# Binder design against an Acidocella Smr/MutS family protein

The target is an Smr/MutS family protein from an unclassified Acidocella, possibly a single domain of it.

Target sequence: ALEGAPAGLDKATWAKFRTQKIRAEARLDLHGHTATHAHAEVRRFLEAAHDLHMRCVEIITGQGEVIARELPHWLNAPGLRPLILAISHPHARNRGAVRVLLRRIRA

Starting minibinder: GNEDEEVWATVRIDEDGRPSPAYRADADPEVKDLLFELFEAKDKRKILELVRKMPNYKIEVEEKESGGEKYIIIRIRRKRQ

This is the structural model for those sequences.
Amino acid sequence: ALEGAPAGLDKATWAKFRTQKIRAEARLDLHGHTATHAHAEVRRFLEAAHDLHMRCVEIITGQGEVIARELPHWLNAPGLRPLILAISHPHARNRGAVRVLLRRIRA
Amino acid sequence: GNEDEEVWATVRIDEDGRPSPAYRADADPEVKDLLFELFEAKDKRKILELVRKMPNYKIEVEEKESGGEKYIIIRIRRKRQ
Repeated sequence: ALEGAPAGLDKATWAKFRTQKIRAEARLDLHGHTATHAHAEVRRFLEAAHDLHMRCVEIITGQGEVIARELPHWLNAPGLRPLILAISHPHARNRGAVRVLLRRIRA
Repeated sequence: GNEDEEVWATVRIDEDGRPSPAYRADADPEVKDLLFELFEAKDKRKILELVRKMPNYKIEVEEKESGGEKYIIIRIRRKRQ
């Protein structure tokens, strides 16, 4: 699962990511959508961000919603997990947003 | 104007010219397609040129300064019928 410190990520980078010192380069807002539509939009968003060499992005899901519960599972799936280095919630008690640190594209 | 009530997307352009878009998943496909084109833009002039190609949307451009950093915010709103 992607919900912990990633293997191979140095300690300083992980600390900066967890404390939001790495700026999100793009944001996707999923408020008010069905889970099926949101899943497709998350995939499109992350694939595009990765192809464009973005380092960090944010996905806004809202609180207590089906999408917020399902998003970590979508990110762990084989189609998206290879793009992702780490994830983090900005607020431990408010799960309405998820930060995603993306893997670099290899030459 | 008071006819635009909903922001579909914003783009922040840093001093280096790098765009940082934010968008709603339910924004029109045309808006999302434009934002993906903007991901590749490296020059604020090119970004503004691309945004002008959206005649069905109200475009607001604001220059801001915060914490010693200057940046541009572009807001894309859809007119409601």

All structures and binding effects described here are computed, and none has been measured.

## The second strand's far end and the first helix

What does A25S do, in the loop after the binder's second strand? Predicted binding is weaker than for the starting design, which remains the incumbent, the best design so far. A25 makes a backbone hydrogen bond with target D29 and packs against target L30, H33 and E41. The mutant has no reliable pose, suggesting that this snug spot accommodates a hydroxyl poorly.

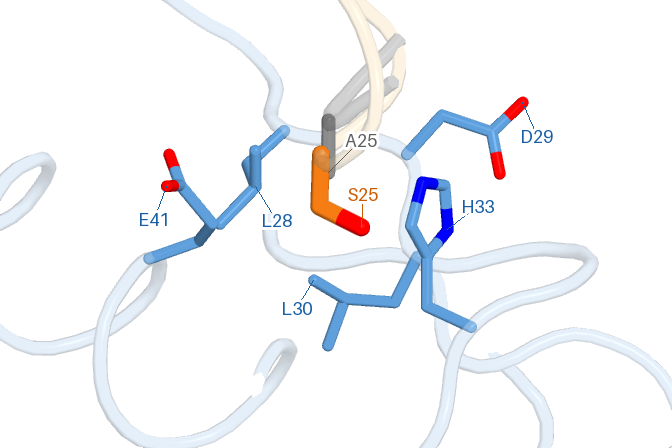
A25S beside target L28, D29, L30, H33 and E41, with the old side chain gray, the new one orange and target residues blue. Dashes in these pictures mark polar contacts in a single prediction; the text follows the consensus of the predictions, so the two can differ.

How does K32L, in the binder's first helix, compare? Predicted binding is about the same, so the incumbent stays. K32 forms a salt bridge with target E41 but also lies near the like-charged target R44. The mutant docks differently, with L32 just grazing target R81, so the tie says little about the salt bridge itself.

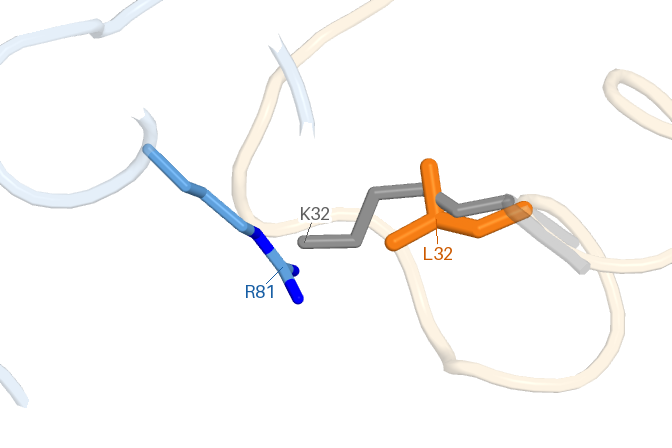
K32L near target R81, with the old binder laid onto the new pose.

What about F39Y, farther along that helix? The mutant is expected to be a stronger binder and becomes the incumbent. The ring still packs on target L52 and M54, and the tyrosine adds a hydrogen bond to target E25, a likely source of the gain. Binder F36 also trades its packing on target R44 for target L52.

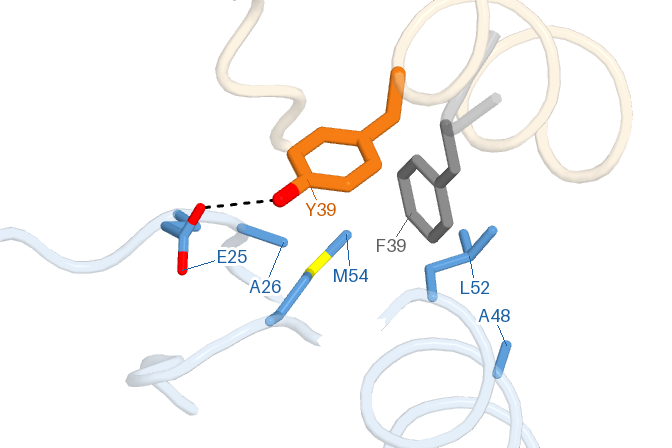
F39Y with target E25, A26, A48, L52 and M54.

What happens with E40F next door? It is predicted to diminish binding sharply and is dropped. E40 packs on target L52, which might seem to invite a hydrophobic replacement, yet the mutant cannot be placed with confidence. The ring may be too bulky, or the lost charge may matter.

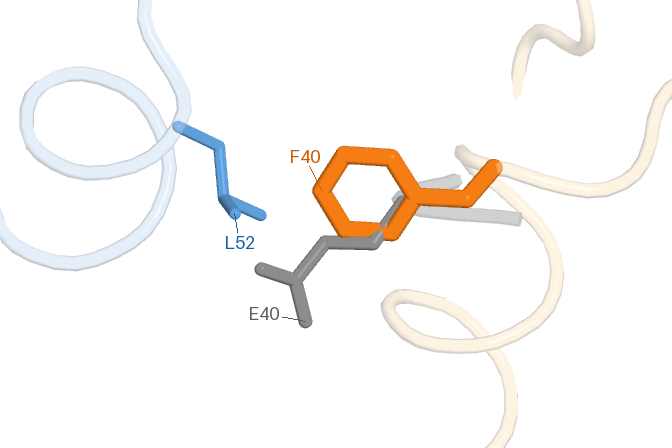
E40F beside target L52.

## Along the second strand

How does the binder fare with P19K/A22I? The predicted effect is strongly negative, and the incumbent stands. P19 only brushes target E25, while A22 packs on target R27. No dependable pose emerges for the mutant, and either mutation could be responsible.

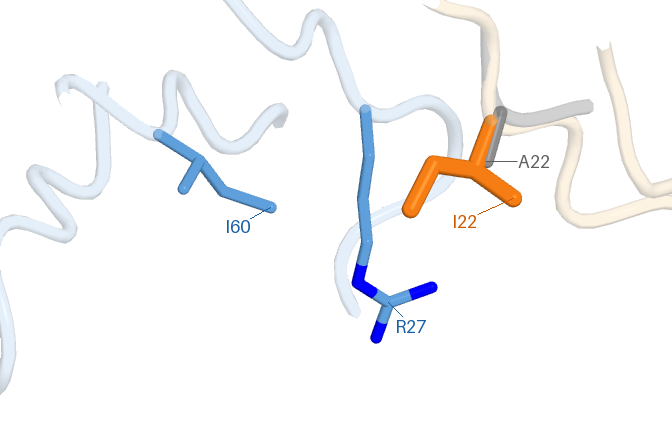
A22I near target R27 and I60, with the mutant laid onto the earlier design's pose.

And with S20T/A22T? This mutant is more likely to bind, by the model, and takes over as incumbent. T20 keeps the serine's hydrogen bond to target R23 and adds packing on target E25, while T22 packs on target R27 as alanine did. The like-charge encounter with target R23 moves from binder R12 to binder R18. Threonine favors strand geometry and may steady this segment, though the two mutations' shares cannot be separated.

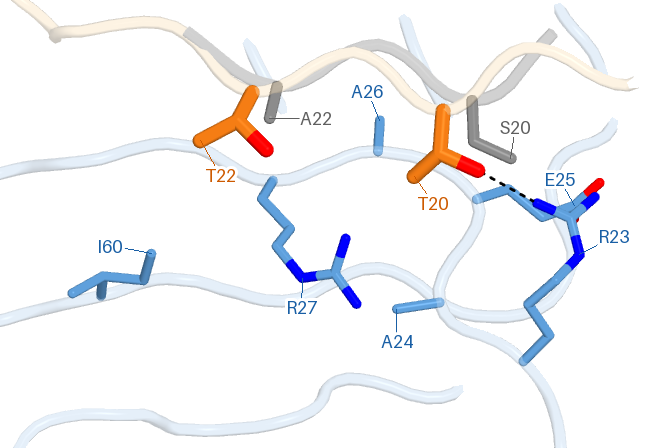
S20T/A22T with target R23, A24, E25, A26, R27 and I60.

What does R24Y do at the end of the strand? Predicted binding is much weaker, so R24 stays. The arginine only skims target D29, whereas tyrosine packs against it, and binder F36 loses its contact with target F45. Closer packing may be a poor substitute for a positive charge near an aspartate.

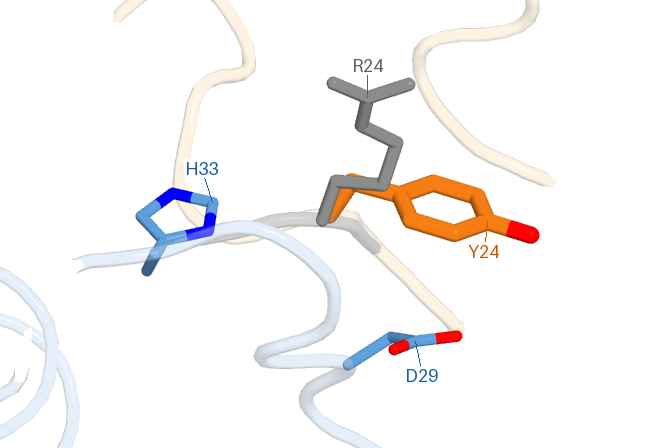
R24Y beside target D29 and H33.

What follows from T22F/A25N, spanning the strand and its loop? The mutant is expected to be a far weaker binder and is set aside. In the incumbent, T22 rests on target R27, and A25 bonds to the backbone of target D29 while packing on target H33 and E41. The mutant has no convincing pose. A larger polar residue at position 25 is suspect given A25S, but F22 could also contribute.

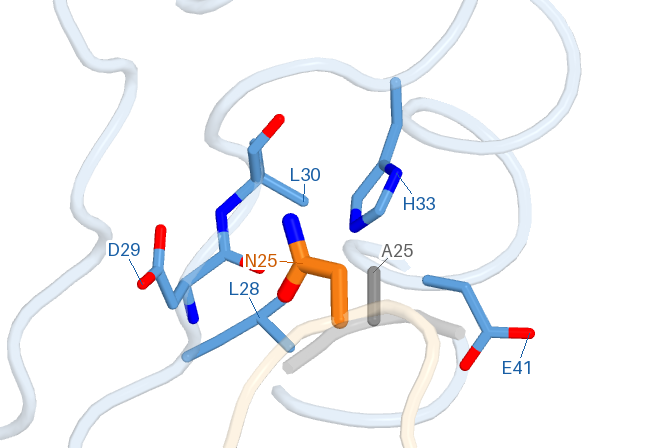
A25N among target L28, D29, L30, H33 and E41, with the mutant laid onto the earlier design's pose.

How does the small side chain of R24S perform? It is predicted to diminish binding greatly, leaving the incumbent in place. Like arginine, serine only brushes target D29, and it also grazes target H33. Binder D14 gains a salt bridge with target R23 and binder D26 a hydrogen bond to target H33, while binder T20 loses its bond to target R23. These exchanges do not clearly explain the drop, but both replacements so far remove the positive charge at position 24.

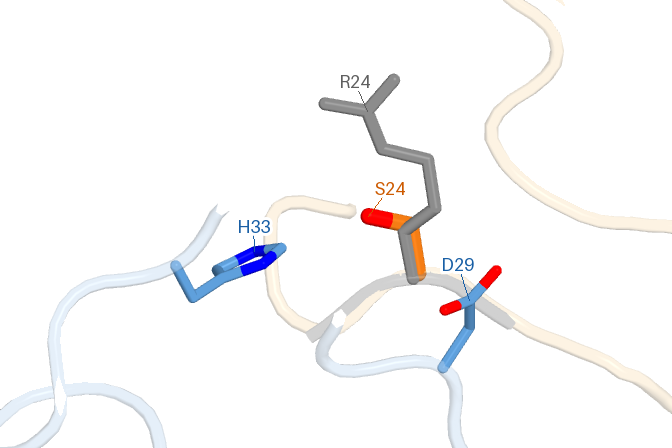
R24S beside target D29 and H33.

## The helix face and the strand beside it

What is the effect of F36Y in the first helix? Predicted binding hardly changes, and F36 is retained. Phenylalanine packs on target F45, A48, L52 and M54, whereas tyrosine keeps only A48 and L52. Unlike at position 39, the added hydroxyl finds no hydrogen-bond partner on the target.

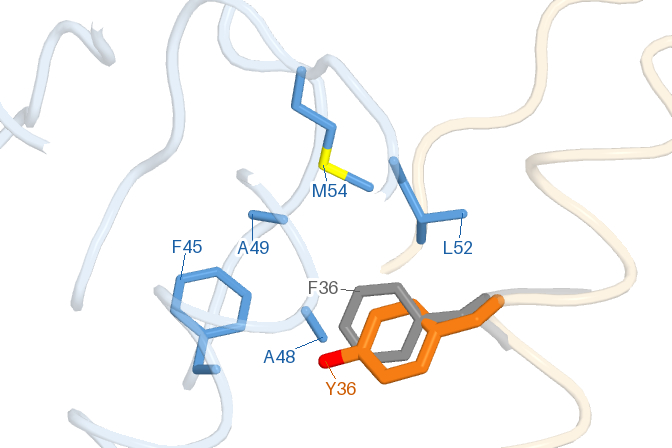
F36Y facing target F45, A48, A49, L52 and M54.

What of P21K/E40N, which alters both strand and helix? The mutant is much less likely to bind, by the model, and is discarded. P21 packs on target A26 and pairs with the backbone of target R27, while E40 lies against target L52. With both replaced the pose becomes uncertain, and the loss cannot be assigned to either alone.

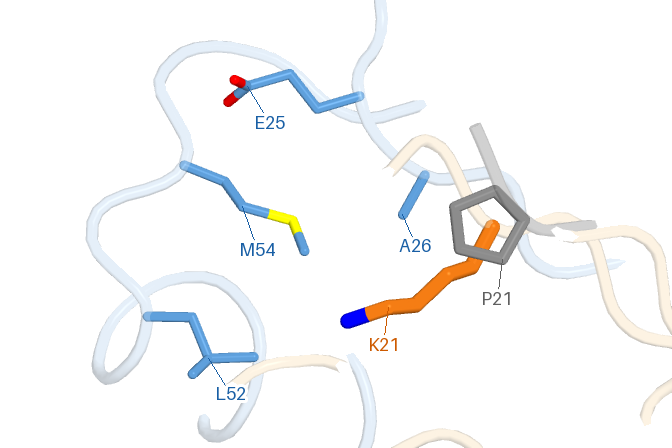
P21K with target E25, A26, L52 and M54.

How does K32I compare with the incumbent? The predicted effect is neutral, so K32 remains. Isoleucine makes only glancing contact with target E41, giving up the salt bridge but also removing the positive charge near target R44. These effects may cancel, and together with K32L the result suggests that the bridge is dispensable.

═══

** ACTIVITY **
Reproduce, word for word, only the lines in the records above from the line with "What happens with" through the line with "How does the binder", including both ends; omit the pictures.

** RESULT OF THIS TASK **
What happens with E40F next door? It is predicted to diminish binding sharply and is dropped. E40 packs on target L52, which might seem to invite a hydrophobic replacement, yet the mutant cannot be placed with confidence. The ring may be too bulky, or the lost charge may matter.

E40F beside target L52.

## Along the second strand

How does the binder fare with P19K/A22I? The predicted effect is strongly negative, and the incumbent stands. P19 only brushes target E25, while A22 packs on target R27. No dependable pose emerges for the mutant, and either mutation could be responsible.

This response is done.